┌────────

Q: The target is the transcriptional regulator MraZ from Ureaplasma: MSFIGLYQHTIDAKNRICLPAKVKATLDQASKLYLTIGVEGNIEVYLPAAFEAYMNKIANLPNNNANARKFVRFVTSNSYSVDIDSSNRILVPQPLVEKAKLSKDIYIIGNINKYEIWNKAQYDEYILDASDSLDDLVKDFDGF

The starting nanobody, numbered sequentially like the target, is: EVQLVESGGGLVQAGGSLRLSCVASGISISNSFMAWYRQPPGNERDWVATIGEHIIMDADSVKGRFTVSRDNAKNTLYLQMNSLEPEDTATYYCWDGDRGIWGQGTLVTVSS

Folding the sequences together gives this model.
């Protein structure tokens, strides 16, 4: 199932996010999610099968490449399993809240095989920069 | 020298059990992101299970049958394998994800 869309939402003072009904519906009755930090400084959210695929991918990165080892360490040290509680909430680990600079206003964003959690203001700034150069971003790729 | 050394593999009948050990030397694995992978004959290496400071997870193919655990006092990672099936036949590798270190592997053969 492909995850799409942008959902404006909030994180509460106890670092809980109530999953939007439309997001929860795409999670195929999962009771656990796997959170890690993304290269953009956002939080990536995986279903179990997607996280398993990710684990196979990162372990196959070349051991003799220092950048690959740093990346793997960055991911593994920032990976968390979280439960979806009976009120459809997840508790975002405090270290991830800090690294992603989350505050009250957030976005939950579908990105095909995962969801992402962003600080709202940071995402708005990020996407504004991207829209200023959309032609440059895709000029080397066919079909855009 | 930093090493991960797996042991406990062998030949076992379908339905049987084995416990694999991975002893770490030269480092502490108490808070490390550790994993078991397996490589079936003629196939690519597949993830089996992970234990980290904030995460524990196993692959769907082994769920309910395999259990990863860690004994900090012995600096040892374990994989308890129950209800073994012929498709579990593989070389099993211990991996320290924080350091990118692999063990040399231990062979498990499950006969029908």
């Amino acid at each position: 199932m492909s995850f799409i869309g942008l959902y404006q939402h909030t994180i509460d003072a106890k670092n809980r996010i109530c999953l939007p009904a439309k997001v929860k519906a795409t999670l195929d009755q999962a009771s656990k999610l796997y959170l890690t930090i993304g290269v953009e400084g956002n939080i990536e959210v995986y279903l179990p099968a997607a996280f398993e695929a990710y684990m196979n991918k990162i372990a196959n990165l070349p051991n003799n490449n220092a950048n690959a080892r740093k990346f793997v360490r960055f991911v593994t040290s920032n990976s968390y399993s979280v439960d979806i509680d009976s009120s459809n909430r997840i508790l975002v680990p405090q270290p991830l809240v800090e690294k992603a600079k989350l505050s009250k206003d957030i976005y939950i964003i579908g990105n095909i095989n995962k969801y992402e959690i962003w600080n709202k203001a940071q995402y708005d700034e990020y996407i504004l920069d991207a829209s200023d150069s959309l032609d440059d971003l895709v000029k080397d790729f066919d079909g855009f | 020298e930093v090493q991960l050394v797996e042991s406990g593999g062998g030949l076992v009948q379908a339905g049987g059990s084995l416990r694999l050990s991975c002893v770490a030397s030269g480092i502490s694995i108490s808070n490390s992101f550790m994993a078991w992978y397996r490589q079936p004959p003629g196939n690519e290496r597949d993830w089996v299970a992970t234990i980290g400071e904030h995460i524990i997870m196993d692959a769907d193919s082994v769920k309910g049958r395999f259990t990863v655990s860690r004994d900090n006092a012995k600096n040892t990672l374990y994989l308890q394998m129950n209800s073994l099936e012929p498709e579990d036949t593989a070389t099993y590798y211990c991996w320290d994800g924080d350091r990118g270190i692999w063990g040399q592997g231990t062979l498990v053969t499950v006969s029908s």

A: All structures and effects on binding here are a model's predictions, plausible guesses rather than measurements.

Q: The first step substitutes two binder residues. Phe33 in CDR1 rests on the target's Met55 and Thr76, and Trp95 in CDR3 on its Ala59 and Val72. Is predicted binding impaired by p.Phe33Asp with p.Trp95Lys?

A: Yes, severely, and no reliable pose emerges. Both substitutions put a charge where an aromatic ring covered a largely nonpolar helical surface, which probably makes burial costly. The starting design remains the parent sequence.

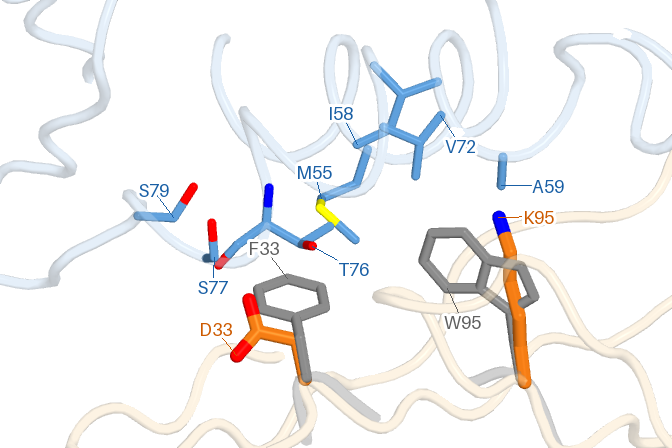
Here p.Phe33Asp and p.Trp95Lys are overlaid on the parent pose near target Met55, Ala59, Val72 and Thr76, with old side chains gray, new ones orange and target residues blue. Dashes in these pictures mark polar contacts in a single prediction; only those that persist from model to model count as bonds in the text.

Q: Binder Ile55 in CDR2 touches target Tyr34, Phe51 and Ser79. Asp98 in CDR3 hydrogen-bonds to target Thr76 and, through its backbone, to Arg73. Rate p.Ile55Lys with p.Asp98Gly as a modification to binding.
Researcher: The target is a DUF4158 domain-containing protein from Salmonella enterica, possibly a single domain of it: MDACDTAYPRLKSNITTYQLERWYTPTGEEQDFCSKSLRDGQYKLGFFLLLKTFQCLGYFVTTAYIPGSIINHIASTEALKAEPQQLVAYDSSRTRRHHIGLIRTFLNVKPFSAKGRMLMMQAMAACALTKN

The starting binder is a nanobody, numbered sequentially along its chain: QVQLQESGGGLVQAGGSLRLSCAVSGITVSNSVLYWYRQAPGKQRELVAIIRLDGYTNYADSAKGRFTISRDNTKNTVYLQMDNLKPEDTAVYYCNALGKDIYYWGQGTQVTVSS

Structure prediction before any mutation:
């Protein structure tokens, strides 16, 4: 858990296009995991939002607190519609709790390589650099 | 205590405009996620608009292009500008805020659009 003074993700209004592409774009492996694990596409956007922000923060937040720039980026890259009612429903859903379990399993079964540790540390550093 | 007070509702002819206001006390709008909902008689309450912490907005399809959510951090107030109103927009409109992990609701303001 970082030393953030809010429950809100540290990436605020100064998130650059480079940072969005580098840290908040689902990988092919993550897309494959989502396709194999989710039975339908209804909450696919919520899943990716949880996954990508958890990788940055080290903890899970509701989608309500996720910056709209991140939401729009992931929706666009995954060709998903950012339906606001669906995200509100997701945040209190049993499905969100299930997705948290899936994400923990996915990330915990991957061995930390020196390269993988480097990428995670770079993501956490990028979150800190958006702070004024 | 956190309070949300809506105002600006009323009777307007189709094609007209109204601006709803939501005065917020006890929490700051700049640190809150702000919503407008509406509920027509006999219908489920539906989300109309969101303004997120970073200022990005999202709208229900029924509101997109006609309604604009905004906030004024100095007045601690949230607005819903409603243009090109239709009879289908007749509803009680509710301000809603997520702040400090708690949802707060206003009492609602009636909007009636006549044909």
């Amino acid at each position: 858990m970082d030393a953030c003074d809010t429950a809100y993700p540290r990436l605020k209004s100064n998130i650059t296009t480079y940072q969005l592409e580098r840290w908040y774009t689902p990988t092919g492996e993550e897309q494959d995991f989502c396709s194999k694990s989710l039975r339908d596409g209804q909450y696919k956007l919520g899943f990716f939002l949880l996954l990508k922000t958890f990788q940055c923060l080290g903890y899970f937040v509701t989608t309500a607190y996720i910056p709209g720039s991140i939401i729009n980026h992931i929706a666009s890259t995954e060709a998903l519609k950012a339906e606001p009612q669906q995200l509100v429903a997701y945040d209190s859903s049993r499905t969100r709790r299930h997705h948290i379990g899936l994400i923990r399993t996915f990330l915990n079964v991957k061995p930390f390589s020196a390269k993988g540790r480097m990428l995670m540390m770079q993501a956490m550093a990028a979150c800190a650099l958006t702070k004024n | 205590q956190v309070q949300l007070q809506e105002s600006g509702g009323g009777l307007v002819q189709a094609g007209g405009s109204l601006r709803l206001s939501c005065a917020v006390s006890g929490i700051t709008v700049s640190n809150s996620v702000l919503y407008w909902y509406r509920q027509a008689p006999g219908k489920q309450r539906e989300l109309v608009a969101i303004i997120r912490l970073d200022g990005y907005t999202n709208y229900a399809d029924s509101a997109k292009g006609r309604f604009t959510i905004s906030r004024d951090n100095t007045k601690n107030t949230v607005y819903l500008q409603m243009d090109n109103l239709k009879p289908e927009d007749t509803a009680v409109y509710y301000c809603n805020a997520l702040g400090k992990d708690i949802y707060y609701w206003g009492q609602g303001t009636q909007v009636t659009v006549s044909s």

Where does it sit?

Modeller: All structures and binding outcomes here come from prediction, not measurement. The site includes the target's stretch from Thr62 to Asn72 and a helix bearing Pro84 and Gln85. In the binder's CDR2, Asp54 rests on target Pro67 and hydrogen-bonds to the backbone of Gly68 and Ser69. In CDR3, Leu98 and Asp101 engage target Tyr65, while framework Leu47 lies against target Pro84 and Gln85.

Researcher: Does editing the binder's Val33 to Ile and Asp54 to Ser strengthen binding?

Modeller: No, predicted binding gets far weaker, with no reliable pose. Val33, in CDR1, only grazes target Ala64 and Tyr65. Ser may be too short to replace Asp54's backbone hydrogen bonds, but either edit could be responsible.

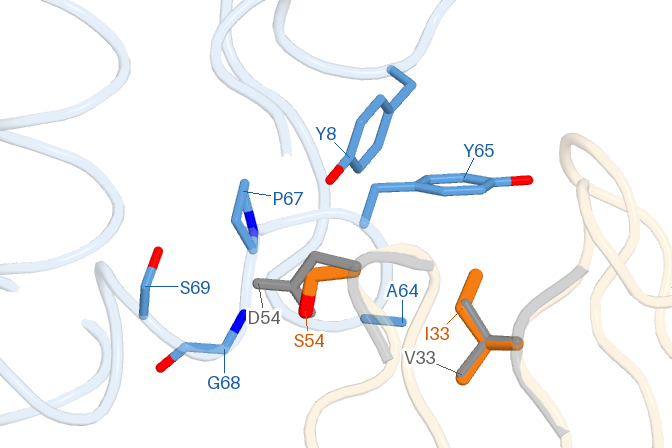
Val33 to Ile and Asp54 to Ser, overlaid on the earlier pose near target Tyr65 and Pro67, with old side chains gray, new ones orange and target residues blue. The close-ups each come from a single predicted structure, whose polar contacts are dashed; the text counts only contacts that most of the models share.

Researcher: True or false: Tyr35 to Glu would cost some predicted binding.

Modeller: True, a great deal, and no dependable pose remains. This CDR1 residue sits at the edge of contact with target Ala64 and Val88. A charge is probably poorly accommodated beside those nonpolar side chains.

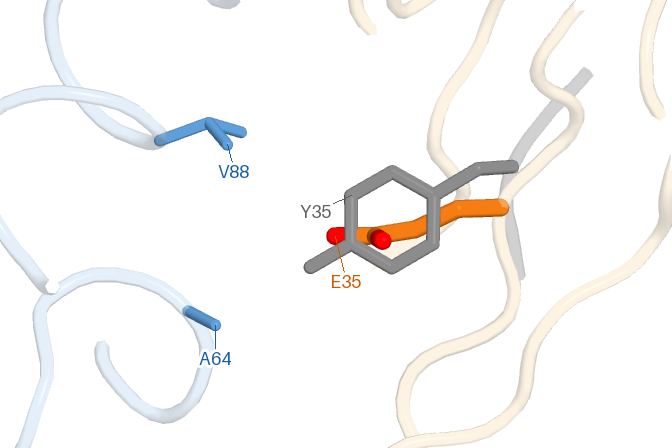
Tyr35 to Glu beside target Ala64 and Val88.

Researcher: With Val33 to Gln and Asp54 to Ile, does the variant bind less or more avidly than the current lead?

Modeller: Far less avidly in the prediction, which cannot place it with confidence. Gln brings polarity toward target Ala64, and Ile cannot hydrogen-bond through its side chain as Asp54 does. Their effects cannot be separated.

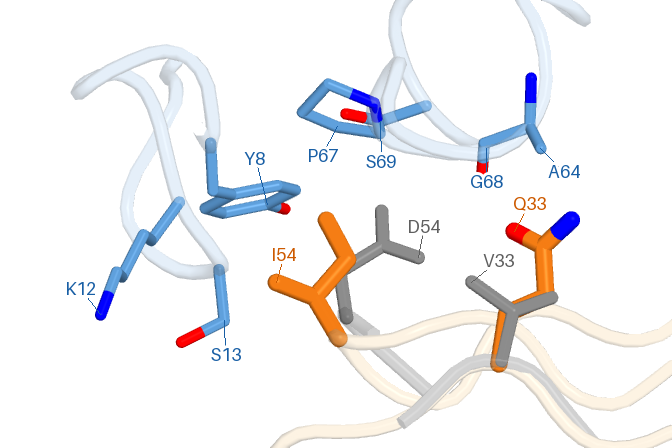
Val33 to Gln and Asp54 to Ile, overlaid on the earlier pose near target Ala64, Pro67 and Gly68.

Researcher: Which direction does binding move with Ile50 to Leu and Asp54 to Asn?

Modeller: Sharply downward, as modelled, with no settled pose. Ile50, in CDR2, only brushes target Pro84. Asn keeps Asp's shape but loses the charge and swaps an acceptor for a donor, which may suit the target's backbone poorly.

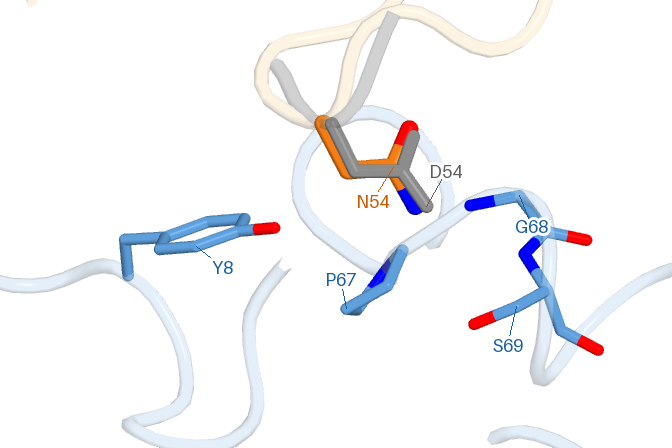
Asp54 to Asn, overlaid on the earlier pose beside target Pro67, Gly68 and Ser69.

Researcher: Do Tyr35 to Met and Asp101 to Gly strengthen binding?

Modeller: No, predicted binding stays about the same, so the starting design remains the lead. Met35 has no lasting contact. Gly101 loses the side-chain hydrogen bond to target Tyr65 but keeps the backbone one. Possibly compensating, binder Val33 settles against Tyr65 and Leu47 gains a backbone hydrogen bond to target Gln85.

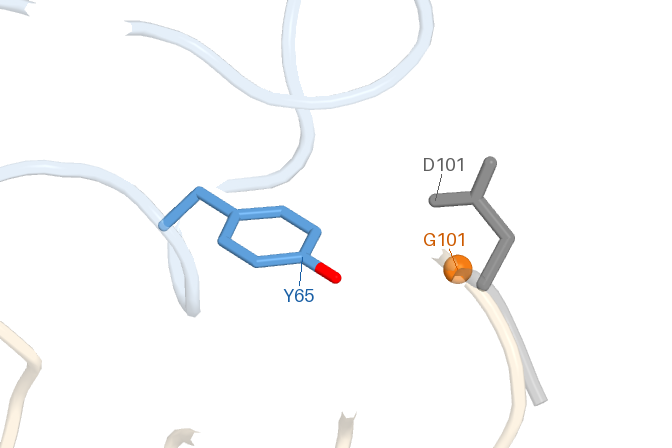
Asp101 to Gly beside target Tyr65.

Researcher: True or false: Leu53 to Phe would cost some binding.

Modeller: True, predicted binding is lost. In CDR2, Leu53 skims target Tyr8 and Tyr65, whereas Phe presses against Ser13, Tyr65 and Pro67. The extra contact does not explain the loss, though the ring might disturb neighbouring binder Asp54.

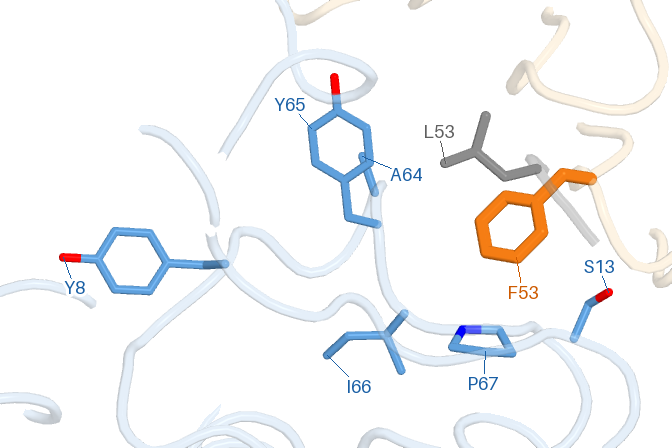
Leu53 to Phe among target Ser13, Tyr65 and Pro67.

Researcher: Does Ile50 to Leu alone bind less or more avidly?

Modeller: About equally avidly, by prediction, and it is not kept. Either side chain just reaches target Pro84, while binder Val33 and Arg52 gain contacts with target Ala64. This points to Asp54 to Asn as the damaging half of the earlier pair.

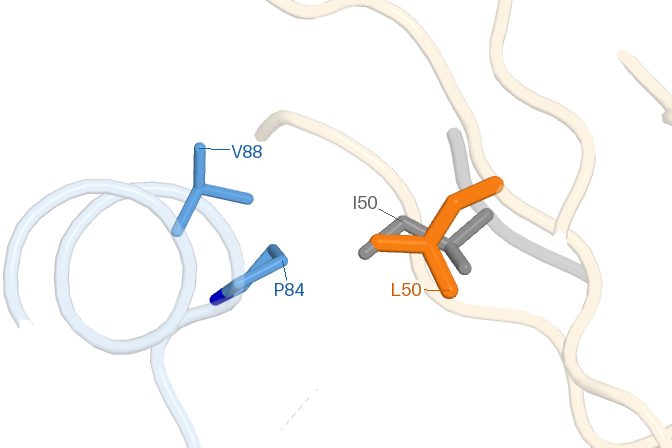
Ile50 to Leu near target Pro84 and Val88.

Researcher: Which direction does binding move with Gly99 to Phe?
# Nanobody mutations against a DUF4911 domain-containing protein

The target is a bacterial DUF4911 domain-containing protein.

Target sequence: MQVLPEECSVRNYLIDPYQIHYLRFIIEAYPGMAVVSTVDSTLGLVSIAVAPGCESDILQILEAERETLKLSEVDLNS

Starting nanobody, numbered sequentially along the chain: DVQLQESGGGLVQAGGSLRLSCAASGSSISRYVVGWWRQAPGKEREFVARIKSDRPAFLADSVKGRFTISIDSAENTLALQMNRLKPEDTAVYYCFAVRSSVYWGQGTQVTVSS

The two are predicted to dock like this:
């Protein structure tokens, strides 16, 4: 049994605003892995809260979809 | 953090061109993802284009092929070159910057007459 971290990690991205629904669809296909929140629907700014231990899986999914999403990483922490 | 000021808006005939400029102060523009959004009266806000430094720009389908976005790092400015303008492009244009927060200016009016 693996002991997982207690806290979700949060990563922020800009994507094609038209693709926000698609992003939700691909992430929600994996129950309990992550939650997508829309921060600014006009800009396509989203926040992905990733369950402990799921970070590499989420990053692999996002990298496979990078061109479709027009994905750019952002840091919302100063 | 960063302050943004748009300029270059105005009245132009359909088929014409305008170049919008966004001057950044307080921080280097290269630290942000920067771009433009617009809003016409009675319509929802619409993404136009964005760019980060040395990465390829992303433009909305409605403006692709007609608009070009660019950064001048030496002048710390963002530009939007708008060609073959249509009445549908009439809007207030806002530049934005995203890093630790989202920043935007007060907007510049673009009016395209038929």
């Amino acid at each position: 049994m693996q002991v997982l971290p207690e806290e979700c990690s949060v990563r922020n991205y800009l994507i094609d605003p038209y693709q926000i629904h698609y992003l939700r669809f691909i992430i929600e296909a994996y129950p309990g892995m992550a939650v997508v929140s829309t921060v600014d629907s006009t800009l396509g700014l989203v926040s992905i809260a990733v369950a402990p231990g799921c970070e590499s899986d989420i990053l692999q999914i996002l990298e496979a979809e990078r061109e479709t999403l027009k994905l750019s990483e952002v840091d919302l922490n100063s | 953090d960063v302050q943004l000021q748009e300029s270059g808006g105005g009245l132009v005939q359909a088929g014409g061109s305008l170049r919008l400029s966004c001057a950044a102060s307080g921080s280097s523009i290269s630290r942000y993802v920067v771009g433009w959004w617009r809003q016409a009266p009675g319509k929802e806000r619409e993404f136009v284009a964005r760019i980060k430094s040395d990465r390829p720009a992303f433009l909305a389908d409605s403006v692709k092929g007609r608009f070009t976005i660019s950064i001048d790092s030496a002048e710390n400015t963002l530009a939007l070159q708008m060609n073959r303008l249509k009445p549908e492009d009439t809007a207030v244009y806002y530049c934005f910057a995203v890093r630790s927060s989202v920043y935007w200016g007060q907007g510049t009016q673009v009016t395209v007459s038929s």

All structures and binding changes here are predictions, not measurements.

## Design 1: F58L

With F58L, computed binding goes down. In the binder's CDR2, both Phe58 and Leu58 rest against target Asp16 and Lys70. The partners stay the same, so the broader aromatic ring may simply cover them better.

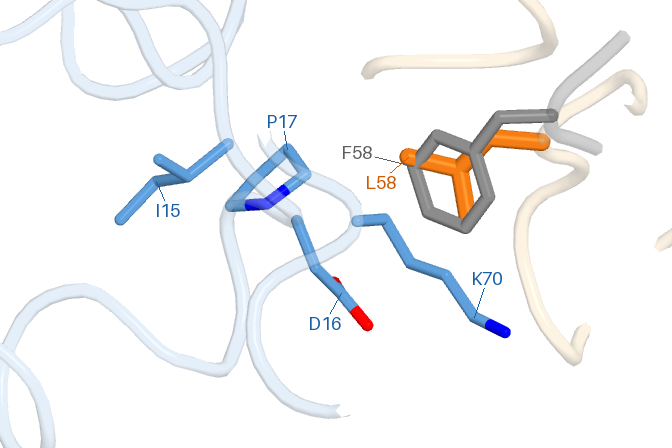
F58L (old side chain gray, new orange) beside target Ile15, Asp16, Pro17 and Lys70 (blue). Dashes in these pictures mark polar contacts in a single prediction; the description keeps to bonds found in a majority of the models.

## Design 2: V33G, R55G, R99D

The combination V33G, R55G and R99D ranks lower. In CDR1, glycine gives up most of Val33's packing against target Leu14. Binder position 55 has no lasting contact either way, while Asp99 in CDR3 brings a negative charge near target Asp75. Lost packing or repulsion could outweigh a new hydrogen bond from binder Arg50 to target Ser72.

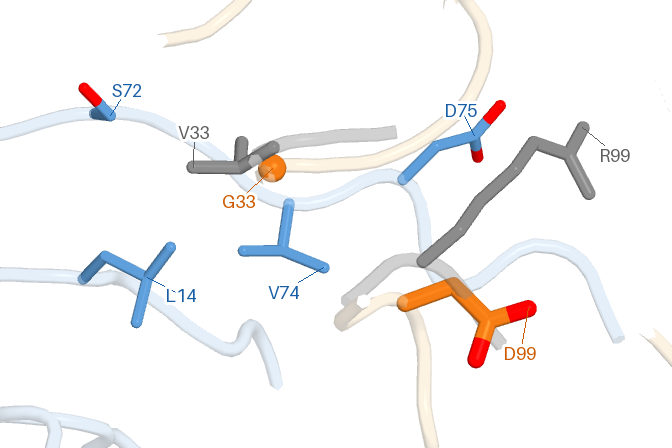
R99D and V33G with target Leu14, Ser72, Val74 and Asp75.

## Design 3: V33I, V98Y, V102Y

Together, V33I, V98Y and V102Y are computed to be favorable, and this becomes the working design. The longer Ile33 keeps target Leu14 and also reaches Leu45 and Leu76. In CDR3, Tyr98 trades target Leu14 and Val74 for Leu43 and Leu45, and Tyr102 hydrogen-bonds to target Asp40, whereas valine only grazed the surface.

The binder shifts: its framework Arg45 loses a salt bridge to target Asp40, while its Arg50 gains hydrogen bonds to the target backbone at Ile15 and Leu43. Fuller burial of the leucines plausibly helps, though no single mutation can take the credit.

└────────

§ **Description of the task**: An exact copy of the lines from the one holding "Together, V33I, V98Y" through the end of the data is the whole answer.

§ **Output for this task**:
Together, V33I, V98Y and V102Y are computed to be favorable, and this becomes the working design. The longer Ile33 keeps target Leu14 and also reaches Leu45 and Leu76. In CDR3, Tyr98 trades target Leu14 and Val74 for Leu43 and Leu45, and Tyr102 hydrogen-bonds to target Asp40, whereas valine only grazed the surface.

The binder shifts: its framework Arg45 loses a salt bridge to target Asp40, while its Arg50 gains hydrogen bonds to the target backbone at Ile15 and Leu43. Fuller burial of the leucines plausibly helps, though no single mutation can take the credit.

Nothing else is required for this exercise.